His feet were bloodless-white and dead to the touch. Royal helped him rub them with snow, in the coldest corner of the room, until they began to tingle with a pain that made his stomach sick. Tired as he was, he could not sleep that night with the feverish pain of his feet and he was glad because the pain meant that they were not dangerously frozen. All the days and nights of that blizzard his feet were so swollen and painful that he had to borrow Royal’s boots when it was his turn to do the chores. But when the blizzard stopped, in the late afternoon of the fourth day, he was able to get into his own boots and go down the street.
It was good to be out in the fresh, clean cold, to see sunshine and hear only the straight wind after hearing the storm so long.
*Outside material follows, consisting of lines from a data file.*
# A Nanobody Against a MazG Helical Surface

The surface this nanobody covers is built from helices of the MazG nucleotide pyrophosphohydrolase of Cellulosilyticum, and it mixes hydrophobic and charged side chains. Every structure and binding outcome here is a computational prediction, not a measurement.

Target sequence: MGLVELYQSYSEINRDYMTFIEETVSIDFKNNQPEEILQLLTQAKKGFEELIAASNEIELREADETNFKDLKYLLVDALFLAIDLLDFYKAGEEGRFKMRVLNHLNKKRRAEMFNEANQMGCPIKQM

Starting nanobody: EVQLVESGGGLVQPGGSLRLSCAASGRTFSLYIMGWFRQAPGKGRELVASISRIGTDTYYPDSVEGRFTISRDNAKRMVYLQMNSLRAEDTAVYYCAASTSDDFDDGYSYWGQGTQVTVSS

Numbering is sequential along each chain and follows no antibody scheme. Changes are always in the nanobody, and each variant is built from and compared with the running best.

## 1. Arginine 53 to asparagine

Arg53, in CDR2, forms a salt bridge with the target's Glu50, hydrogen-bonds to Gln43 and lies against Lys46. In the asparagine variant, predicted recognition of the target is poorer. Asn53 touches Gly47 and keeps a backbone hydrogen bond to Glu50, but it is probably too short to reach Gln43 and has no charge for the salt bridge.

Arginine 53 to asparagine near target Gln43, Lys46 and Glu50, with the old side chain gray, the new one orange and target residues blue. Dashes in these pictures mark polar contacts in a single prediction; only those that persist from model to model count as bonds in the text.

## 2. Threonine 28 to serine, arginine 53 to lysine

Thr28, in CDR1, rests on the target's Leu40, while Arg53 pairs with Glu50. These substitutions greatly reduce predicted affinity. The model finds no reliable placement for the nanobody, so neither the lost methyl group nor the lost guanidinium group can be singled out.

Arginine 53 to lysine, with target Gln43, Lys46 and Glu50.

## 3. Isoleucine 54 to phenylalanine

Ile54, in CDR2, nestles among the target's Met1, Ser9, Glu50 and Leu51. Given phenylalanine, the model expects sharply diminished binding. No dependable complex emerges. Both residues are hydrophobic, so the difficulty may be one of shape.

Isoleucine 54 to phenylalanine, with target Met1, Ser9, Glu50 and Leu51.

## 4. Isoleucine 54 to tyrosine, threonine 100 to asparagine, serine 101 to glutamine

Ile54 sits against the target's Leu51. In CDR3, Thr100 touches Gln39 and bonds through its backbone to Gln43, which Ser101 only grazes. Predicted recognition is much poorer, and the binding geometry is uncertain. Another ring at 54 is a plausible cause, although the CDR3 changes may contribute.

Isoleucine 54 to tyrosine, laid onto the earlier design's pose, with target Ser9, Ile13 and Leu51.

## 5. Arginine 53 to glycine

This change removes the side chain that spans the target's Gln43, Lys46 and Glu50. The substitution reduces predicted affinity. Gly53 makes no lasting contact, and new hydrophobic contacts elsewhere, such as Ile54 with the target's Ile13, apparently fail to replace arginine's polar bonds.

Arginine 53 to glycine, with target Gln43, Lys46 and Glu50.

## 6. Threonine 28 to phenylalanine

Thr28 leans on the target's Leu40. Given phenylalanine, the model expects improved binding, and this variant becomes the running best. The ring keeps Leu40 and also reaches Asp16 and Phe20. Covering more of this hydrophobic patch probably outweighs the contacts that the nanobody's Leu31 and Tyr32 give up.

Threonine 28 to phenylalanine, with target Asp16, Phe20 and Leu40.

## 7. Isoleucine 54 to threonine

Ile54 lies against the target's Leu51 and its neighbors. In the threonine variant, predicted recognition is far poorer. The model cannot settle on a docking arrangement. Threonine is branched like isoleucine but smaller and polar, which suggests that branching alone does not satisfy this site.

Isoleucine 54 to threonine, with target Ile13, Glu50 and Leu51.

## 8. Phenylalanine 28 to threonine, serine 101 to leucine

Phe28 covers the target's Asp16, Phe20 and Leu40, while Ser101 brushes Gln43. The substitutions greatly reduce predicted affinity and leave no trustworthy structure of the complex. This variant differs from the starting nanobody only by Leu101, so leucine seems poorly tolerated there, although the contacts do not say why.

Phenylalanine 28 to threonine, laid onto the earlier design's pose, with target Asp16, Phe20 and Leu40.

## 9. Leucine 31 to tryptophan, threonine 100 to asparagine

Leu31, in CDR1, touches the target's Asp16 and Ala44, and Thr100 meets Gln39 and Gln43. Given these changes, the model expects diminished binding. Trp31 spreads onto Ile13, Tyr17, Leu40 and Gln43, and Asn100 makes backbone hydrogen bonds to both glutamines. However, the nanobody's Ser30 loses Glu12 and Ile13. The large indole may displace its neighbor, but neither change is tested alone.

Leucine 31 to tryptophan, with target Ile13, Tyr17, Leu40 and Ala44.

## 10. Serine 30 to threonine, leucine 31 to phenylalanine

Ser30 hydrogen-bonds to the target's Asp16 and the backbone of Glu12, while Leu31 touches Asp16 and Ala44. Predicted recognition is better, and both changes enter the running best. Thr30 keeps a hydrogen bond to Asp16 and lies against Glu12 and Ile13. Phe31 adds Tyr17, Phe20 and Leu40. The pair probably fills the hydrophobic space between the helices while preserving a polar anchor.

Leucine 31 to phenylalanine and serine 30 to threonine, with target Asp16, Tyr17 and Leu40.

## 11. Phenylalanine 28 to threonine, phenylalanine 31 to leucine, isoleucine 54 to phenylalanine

But the strength of that wind would wear a man out, and before he had gone a block he was so chilled that he was glad enough to blow into Fuller’s Hardware store.
The place was crowded. Nearly every man in town was there and they were talking angrily in growing excitement.
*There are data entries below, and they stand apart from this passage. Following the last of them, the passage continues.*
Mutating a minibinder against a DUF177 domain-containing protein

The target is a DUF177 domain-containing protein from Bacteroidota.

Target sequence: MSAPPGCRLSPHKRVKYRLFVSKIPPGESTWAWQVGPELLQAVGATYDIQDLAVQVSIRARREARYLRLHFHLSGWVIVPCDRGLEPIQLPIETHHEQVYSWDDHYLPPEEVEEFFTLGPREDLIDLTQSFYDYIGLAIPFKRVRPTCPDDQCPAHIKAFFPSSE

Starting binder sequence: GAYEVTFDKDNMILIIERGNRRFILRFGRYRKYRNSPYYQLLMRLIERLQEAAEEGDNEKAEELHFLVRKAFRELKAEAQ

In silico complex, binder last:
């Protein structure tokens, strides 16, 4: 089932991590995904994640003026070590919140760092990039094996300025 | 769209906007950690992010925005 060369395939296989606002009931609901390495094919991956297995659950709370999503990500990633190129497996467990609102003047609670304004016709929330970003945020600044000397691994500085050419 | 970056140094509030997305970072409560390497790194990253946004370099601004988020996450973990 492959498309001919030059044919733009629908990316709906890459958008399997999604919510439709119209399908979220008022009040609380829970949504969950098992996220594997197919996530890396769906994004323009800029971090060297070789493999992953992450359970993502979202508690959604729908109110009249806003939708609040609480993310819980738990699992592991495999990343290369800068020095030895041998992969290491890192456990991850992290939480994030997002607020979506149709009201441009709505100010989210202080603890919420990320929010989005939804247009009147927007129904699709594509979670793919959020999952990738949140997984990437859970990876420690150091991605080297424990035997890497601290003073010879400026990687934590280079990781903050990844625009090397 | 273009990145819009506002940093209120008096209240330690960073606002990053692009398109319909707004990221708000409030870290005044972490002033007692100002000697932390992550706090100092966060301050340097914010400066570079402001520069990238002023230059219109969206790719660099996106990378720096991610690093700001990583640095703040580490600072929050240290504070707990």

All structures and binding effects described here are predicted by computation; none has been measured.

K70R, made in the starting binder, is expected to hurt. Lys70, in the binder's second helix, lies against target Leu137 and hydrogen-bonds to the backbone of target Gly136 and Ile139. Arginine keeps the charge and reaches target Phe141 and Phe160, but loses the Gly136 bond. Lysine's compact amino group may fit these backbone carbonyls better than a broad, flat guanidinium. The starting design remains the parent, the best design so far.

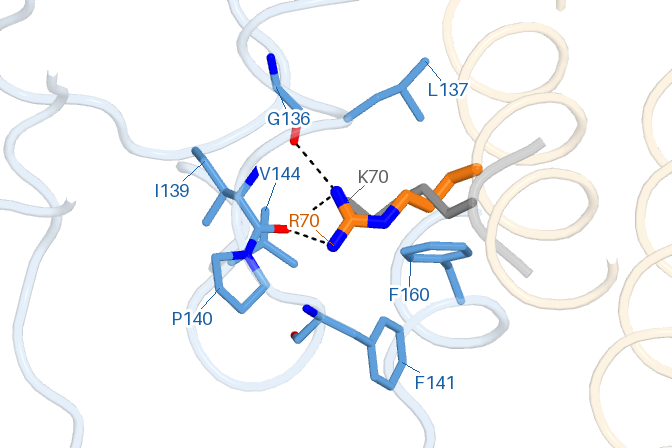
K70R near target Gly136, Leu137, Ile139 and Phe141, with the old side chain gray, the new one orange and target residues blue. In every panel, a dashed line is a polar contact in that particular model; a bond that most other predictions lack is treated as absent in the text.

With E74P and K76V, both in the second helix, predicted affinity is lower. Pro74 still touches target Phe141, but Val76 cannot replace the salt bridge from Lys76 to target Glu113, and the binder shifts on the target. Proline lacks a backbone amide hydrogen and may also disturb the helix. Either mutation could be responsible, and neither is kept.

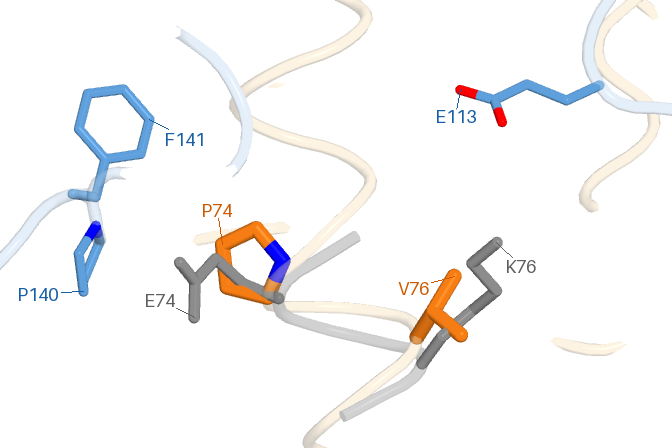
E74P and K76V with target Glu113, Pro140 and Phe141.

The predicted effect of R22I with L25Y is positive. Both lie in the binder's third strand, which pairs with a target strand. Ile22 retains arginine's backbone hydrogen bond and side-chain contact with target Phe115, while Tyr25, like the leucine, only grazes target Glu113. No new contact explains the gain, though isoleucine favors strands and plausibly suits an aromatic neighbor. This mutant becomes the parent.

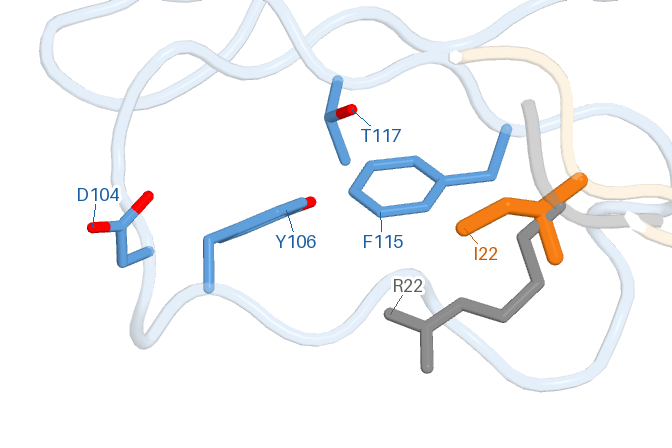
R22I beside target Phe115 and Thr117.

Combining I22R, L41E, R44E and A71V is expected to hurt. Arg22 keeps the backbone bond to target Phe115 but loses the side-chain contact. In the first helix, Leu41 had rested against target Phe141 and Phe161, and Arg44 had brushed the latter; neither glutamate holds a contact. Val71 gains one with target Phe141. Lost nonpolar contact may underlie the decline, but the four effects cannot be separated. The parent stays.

“Hello, what’s up?” Almanzo asked.
Mr. Harthorn turned round to him. “Say, you charge Loftus anything for hauling that wheat? Cap Garland, here, says he didn’t.”
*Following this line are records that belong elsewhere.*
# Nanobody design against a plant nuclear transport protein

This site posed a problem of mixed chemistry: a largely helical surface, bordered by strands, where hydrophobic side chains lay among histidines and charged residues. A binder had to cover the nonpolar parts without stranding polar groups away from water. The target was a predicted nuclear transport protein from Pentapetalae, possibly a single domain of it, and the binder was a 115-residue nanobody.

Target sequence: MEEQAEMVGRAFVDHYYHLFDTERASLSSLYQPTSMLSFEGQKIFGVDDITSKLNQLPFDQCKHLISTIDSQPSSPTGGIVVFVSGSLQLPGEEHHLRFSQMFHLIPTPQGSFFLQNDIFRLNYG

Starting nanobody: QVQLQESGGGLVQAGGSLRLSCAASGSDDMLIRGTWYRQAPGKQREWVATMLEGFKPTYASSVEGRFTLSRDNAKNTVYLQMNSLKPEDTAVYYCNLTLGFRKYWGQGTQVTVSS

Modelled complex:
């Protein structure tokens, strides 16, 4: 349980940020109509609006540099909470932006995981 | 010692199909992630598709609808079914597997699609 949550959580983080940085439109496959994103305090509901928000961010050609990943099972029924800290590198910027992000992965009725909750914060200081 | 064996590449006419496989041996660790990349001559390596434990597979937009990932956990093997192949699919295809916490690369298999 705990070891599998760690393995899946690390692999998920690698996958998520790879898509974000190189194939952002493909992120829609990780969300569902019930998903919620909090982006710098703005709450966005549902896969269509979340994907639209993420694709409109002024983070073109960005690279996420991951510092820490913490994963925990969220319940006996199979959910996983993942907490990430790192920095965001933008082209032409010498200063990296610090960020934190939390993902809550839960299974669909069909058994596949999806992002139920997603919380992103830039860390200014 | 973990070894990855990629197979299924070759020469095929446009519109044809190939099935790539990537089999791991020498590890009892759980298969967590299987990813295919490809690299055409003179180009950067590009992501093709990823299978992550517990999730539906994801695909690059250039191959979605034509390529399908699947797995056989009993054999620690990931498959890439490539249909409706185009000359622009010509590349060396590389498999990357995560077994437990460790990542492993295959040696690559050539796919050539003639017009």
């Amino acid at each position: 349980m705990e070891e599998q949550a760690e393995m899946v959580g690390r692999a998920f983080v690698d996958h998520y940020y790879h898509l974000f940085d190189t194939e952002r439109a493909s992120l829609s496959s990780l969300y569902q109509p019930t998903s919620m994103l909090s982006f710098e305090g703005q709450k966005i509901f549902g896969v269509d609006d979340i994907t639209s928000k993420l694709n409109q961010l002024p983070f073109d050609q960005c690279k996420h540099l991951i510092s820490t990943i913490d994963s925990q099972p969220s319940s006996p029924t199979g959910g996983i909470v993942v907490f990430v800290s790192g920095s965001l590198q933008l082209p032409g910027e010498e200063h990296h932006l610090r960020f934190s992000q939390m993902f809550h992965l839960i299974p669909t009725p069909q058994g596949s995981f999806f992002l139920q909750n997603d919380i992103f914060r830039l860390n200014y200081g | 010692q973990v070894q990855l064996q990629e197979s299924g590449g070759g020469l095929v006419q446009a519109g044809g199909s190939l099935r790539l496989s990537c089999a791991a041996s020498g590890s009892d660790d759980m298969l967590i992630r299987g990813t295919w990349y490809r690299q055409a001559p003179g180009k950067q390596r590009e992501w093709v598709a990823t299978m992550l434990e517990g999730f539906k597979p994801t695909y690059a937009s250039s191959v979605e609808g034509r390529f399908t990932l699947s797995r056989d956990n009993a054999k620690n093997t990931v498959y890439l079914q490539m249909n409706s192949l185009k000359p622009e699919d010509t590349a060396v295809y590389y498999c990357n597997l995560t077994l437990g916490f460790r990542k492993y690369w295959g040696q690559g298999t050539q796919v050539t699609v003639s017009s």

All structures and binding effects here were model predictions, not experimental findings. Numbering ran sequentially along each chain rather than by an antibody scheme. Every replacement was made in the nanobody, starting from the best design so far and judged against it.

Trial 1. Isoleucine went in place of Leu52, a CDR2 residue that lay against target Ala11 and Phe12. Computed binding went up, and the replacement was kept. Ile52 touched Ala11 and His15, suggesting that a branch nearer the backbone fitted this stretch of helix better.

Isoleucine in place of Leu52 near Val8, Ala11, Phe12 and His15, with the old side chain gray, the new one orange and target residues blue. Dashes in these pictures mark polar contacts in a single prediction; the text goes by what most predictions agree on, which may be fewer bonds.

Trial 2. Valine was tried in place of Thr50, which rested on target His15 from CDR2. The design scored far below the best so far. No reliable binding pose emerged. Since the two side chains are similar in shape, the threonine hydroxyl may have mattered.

Cap’s grin lighted up his face. “Hello, Wilder! You soak it to that skinflint, why don’t you? I was fool enough to tell him we made that trip for the fun of it. I wish now I’d charged him all he’s got.”
“What’s all this about?” Almanzo demanded. “No, I’m not charging a red cent. Who says we took that trip for pay?”
Gerald Fuller told him, “Loftus is charging three dollars a bushel for that wheat.”
They all began to talk again, but Mr. Ingalls rose up thin and tall from the box by the stove. His face had shrunken to hollows and jutting cheekbones above his brown beard, and his blue eyes glittered bright.
“We aren’t getting anywhere with all this talk,” he said. “I say, let’s all go reason with Loftus.”
“Now you’re talking!” another man sang out. “Come on, boys! We’ll help ourselves to that wheat!”
“Reason with him, I said,” Mr. Ingalls objected to that. “I’m talking about reason and justice.”
“Maybe you are,” someone shouted. “I’m talking about something to eat, and by the Almighty! I’m not going back to my youngsters without it! Are the rest of you fellows?”
“No! No!” several agreed with him. Then Cap spoke up.
“Wilder and I have got something to say about this. We brought in the wheat. We didn’t haul it in to make trouble.”
“That’s so,” Gerald Fuller said. “See here, boys, we don’t want any trouble in town.”
“I don’t see any sense of flying off the handle,” said Almanzo. He was going on, but one of the men interrupted him.
“Yes, and you’ve got plenty to eat! Both you and Fuller. I’m not going home without—”
“How much you got to eat at your house, Mr. Ingalls?” Cap interrupted him.
“Not a thing,” Mr. Ingalls answered. “We ground up the last wheat we had, yesterday. Ate it this morning.”
“There you are!” said Almanzo. “Let Mr. Ingalls engineer this.”
“All right, I’ll take the lead,” Mr. Ingalls agreed. “The rest of you boys come along and we’ll see what Loftus has to say.”
They all tramped along after him single file over the snowdrifts. They crowded into the store where Loftus, when they began coming in, went behind his counter. There was no wheat in sight. Loftus had moved the sacks into his back room.